Samantha Pearlman
A third-eye thinker living in the Holy Land

The Windows of the Past

"The Peace Kids" by John Kiss, an Israeli peace activist and street artist. Photo by Samantha Pearlman.

The buildings in this land are filled with windows to the past
stained in Tzfat,
crumbled in Lifta,
covered in Nablus.

Through these old windows many things can be seen:
Prayers within a synagogue that transported itself from Spain,
memories hidden within walls that barely exist,
a family resting together as the day comes to an end.

Windows sit within walls and breach the divide between the visible and the hidden, the public and the private, the connected and the isolated but they’re not always enough to separate danger from safety. Windows are only made of glass. 

Stones fly from high windows and are met by fire to be made molten. The ones who live in glass houses are taught to hurl them the hardest.
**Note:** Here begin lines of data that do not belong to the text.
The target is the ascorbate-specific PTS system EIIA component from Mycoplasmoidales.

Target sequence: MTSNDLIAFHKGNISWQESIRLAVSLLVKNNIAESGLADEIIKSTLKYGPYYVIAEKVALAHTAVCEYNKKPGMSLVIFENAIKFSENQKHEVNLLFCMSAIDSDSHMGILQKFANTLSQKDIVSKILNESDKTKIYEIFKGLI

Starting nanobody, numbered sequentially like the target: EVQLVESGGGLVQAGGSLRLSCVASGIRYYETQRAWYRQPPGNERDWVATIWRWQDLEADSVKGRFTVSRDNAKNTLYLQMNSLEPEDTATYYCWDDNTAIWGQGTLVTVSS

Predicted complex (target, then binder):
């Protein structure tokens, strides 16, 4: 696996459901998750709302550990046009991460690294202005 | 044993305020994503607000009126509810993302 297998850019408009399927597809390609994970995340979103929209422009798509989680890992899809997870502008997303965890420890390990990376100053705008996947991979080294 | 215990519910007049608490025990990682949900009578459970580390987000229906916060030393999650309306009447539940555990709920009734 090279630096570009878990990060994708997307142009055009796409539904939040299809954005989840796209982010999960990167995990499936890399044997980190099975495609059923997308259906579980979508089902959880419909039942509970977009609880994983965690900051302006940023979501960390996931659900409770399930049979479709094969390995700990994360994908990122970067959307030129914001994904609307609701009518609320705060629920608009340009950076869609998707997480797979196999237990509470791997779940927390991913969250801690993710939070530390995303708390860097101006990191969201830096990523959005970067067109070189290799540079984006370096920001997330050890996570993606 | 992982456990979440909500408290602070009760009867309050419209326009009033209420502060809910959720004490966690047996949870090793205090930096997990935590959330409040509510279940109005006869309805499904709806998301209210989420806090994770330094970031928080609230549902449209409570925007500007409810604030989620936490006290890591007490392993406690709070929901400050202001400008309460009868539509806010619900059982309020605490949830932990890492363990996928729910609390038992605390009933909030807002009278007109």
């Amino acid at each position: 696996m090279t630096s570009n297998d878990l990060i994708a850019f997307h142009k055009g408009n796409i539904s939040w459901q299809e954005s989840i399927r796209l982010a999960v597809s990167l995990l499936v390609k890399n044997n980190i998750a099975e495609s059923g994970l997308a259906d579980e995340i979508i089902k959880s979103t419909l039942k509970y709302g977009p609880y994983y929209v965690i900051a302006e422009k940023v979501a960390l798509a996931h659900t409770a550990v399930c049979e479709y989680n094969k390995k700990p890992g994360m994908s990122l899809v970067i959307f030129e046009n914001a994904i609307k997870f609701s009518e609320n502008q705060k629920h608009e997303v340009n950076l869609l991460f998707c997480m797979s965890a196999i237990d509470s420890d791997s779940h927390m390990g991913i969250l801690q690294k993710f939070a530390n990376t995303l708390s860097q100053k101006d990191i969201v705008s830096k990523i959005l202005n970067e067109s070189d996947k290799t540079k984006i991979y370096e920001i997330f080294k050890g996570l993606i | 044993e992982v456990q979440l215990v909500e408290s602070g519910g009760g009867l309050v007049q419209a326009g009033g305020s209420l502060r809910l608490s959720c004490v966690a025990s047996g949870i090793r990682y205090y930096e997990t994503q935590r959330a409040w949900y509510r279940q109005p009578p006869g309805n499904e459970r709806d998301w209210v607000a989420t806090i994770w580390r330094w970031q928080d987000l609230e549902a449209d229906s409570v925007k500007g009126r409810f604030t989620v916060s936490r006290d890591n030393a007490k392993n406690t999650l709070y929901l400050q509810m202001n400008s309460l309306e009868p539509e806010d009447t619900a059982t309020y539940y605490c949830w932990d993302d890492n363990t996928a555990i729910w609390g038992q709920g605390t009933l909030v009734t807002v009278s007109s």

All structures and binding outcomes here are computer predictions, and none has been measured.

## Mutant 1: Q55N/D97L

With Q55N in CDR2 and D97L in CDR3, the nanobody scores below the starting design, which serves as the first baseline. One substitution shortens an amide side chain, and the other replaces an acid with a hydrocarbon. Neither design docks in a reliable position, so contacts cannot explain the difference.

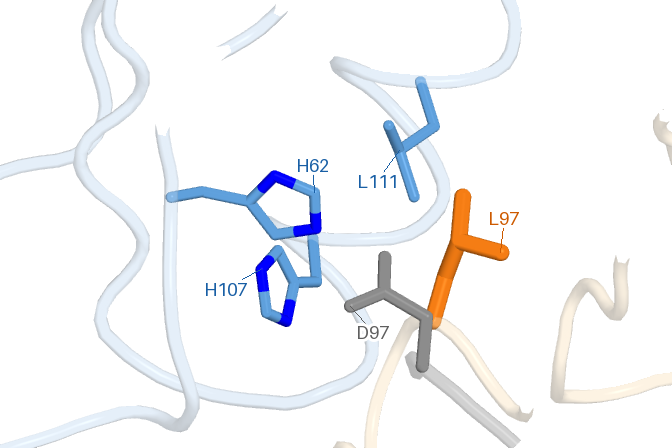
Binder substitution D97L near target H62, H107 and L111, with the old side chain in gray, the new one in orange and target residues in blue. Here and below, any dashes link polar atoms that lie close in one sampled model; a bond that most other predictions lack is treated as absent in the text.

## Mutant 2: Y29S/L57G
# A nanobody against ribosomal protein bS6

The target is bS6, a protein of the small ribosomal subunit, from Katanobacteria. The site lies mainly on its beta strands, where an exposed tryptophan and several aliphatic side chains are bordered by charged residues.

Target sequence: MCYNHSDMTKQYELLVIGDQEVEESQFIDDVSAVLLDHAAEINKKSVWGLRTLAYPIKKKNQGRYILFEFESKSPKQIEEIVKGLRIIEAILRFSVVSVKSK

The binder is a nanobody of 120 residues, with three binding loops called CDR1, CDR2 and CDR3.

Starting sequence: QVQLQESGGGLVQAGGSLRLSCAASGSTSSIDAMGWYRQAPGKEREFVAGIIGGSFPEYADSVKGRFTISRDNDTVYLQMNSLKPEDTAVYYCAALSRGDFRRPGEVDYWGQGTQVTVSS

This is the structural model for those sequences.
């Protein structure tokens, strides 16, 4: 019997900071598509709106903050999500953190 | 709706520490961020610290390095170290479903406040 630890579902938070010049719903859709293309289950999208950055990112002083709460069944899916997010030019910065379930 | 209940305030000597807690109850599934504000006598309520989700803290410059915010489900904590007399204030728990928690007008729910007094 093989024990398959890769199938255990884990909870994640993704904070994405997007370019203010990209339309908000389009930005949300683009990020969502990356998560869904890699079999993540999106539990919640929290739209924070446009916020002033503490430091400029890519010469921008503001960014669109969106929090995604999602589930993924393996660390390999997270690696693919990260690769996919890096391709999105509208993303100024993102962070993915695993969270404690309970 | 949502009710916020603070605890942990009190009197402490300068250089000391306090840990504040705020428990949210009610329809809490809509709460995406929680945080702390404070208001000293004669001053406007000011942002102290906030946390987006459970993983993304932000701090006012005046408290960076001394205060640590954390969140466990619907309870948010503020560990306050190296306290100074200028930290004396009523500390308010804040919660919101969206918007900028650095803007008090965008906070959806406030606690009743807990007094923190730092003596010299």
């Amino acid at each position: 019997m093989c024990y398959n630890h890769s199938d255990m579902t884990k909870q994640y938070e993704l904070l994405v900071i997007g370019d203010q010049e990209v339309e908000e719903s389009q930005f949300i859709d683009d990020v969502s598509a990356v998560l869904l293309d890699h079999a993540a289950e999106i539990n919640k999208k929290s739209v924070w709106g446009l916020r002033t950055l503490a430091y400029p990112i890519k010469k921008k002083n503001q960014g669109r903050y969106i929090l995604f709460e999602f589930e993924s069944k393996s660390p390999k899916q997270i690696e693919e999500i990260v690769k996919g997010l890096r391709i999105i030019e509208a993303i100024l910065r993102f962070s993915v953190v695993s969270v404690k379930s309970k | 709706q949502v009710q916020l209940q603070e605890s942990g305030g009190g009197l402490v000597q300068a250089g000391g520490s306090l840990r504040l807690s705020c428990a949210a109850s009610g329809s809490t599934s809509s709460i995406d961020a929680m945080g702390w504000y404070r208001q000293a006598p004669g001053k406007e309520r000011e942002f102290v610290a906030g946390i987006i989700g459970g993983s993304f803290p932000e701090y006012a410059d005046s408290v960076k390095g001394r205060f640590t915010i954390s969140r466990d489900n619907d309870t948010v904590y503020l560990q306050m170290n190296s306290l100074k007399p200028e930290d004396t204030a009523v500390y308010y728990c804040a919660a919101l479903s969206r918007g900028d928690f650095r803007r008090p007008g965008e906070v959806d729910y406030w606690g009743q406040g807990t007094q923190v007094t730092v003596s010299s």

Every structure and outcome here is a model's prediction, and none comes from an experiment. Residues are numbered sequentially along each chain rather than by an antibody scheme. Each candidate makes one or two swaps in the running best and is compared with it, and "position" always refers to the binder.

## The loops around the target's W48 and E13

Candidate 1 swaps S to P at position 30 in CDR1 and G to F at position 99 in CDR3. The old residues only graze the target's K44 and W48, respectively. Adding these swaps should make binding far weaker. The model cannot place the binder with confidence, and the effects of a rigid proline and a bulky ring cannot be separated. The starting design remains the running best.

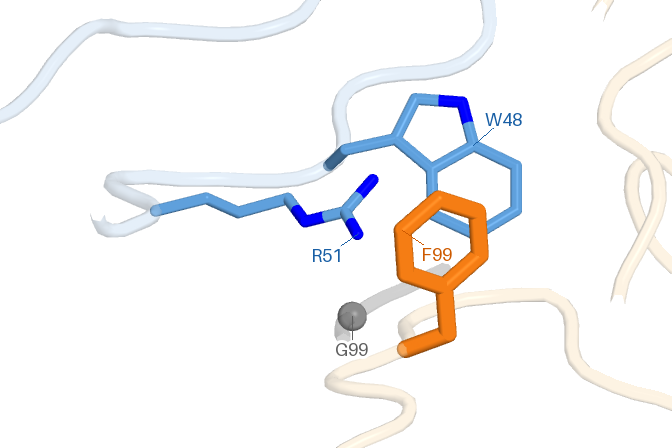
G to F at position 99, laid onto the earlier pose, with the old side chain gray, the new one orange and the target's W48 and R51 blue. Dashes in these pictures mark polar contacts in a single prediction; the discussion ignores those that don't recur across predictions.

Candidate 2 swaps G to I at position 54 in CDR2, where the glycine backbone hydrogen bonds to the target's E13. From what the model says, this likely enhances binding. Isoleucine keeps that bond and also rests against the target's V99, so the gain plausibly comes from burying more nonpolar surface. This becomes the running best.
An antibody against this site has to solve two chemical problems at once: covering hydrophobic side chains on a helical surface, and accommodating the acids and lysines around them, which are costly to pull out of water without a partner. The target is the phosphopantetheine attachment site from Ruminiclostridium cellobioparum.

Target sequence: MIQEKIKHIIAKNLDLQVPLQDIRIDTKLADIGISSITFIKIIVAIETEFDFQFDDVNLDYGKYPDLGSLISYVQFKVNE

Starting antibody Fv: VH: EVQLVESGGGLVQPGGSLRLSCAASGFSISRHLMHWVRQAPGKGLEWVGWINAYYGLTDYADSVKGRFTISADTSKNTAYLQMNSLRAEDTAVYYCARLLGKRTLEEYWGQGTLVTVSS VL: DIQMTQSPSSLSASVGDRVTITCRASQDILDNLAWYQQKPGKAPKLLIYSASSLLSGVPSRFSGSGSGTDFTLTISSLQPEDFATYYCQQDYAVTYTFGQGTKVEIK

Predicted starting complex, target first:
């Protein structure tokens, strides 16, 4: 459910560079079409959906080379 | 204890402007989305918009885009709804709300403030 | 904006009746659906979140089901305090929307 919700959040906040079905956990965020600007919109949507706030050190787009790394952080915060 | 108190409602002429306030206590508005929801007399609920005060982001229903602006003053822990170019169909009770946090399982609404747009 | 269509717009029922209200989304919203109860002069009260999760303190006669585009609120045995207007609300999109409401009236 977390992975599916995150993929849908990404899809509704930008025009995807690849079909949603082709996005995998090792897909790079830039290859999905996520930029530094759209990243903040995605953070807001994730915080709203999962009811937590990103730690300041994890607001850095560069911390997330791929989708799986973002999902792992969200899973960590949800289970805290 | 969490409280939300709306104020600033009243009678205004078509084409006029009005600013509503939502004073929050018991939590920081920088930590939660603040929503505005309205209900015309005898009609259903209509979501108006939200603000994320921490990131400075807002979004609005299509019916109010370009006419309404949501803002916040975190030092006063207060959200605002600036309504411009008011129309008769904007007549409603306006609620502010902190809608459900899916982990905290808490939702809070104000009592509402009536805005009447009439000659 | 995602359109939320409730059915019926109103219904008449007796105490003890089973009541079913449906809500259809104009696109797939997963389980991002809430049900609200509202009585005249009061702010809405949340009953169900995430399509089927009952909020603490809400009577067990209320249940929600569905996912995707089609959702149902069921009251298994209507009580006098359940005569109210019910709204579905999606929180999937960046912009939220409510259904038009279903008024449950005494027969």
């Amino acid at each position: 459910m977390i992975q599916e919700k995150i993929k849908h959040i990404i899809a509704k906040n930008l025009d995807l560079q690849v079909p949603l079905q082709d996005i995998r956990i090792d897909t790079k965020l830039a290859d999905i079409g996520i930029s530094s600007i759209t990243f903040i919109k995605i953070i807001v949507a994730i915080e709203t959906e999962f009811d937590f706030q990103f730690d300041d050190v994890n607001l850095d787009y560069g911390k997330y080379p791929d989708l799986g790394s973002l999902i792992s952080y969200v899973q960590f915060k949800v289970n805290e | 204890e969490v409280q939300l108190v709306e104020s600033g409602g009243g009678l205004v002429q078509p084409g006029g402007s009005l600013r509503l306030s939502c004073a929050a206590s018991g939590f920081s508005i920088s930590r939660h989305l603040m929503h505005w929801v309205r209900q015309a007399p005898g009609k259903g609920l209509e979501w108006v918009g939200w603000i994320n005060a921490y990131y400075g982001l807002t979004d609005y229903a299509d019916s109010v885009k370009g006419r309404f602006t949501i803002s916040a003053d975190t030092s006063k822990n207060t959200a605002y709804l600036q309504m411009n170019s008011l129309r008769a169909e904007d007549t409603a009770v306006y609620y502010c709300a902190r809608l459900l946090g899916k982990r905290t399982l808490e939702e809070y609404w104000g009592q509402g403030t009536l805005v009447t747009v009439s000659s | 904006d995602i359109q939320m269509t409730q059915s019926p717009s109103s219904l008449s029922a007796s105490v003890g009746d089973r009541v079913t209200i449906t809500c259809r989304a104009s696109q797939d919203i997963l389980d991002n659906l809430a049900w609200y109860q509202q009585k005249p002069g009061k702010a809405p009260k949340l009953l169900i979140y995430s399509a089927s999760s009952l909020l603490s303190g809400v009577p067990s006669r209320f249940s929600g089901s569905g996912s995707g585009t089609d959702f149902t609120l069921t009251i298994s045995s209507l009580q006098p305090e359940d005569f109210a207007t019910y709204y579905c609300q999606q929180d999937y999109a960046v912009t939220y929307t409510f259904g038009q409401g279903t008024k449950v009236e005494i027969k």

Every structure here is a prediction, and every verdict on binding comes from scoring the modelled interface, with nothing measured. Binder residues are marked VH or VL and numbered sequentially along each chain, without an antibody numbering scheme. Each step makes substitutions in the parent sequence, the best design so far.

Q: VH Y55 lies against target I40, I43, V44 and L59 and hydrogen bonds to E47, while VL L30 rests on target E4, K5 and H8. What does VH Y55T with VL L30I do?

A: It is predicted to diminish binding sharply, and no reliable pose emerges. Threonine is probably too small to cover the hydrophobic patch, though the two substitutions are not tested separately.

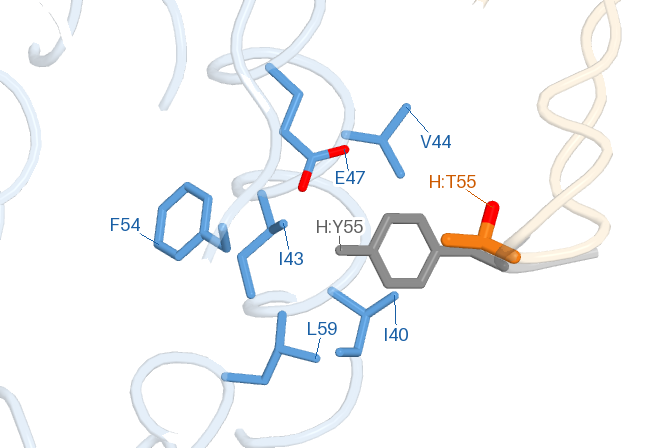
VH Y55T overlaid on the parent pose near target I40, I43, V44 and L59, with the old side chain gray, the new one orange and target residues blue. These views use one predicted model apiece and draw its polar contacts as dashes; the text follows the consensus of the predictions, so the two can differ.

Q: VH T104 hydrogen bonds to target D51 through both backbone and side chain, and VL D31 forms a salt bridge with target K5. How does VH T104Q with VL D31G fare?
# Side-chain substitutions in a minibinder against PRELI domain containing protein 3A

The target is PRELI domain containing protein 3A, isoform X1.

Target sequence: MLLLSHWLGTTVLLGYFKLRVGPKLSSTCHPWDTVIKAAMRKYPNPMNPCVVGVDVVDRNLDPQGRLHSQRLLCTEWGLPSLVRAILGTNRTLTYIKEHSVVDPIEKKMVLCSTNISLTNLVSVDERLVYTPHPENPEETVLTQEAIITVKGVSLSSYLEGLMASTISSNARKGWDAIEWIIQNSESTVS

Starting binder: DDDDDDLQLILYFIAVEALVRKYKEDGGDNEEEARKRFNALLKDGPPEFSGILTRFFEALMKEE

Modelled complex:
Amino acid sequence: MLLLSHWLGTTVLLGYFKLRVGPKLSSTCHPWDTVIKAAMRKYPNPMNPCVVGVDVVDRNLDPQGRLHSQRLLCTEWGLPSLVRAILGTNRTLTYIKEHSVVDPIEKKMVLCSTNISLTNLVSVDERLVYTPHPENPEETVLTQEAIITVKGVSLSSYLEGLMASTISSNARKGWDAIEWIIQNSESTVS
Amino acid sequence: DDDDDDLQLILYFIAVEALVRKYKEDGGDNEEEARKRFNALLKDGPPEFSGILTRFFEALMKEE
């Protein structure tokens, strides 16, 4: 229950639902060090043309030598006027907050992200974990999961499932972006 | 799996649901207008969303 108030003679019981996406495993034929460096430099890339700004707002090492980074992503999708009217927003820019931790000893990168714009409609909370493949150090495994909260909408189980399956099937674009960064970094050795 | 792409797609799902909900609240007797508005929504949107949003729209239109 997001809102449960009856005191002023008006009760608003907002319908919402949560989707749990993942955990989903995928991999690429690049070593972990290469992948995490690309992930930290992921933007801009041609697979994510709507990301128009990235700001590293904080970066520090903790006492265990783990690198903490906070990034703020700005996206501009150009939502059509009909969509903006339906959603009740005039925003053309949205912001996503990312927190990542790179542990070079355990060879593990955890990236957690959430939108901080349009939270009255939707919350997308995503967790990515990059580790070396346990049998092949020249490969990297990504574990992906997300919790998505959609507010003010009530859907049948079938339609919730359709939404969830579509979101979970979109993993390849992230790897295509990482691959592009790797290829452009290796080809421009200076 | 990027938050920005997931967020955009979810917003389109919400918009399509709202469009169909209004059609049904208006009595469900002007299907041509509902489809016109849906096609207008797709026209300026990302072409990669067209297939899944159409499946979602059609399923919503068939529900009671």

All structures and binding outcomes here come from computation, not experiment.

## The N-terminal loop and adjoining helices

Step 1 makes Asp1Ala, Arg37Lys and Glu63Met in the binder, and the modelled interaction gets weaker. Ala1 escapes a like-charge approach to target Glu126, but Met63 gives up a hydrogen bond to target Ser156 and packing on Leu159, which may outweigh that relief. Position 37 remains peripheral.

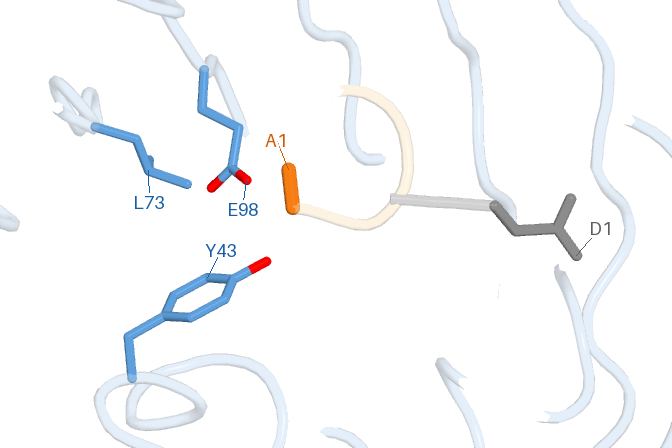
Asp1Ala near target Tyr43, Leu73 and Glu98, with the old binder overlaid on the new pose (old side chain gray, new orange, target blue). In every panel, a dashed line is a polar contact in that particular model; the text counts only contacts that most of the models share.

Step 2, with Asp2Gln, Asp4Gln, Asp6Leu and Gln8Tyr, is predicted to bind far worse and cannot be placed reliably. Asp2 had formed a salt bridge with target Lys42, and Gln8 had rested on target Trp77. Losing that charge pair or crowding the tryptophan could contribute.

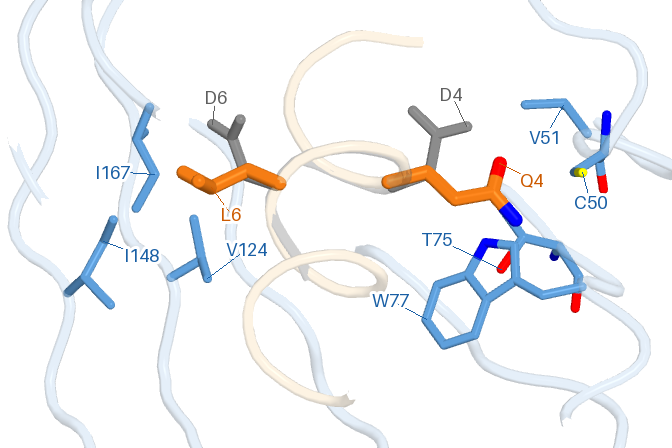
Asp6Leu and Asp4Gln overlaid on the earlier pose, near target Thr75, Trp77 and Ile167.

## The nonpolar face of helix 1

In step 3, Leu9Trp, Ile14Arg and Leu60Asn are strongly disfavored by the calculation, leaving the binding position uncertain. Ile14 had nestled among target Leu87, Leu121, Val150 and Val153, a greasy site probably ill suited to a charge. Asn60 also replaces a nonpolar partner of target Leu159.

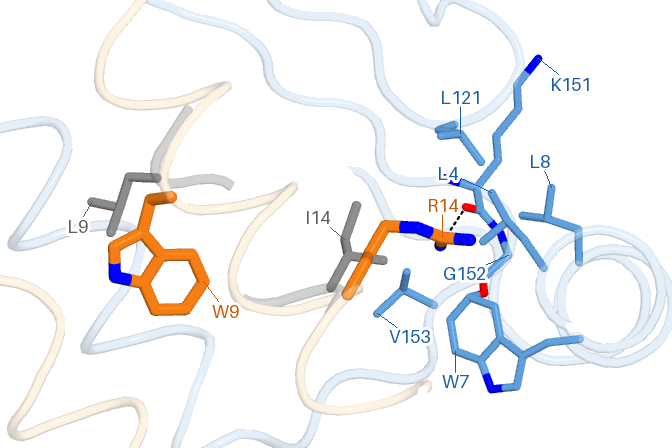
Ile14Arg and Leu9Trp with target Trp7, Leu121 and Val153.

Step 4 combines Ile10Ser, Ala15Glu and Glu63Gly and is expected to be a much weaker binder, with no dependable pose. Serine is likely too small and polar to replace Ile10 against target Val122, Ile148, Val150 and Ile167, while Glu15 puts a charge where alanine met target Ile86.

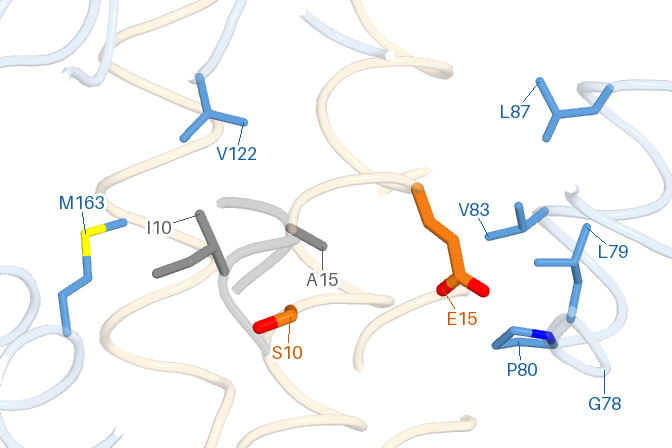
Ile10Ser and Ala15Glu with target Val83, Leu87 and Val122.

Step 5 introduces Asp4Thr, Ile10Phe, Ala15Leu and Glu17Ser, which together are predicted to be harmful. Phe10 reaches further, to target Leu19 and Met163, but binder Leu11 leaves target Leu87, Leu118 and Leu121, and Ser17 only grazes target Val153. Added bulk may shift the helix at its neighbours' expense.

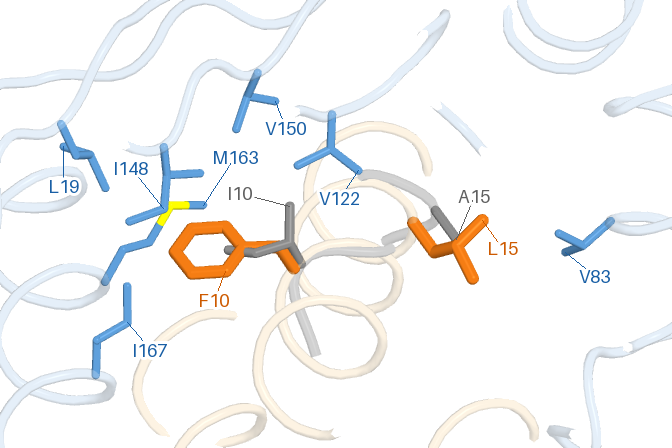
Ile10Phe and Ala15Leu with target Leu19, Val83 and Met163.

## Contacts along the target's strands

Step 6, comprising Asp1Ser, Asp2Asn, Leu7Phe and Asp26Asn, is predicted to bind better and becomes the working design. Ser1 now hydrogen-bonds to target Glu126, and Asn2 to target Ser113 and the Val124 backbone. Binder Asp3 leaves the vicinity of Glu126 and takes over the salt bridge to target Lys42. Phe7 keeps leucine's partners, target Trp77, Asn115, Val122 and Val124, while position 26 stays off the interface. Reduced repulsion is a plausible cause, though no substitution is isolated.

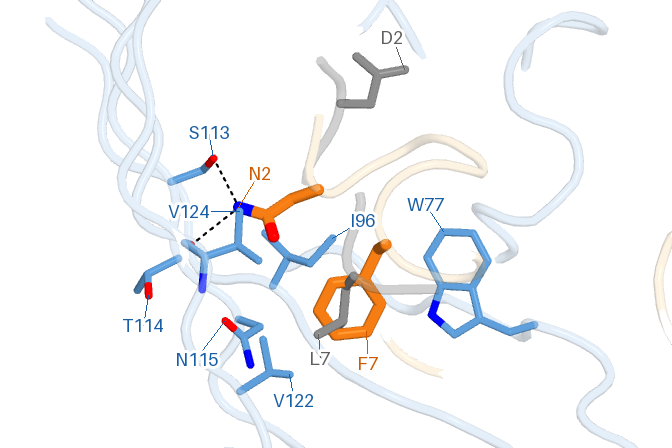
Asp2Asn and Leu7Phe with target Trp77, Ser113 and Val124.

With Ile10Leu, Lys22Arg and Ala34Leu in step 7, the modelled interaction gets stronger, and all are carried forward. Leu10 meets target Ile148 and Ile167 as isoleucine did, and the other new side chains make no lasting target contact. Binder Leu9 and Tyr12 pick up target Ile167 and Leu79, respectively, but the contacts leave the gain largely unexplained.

We forget to remember that we are all vulnerable simply because we exist. 

Sometimes an alarm tells us that we need to be in a place with no windows.
At least for some, there is a place to go.

Windows arch underneath stones that tell stories of culture and conquest. Some windows are cracked and mended with cardboard while others reflect rainbow fractals back onto the ones who could stay.

Many dusty windows are waiting to be opened again.

It’s said that eyes are windows to the soul. I think of brown eyes shining in the Sea of Galilee during a friend’s first swim,
or the graffitied eyes around Jerusalem that look down on us while we hold on to hope with sometimes hardened hearts. 

On long walks, I notice unique windows.
I wonder about those who took deep breaths within their frames,
who peeked out in loneliness,
who ran to them with excitement,
who hid beneath them in fear. 

The windows of the Holy Land let in solace and sunlight for some, but not without sanctity and a lot of sacrifice. 

When it cools down we sit near windows and watch the rain pour on the ancient limestone of Jerusalem. 

The peeling windows of the past are also windows to the future, here, where the glass is like a mirror that shows what is still yet to come if only we can create it. 

When looking at the windows that hold the residual energy of the past,
it becomes even more clear that our window of opportunity for change is now.

About the Author
Samantha lives in Jerusalem and is very invested in learning from the different communities all around the Holy Land. Her goals include creating connections beyond borders, empowering others through education, and sharing stories through creative projects to promote social change.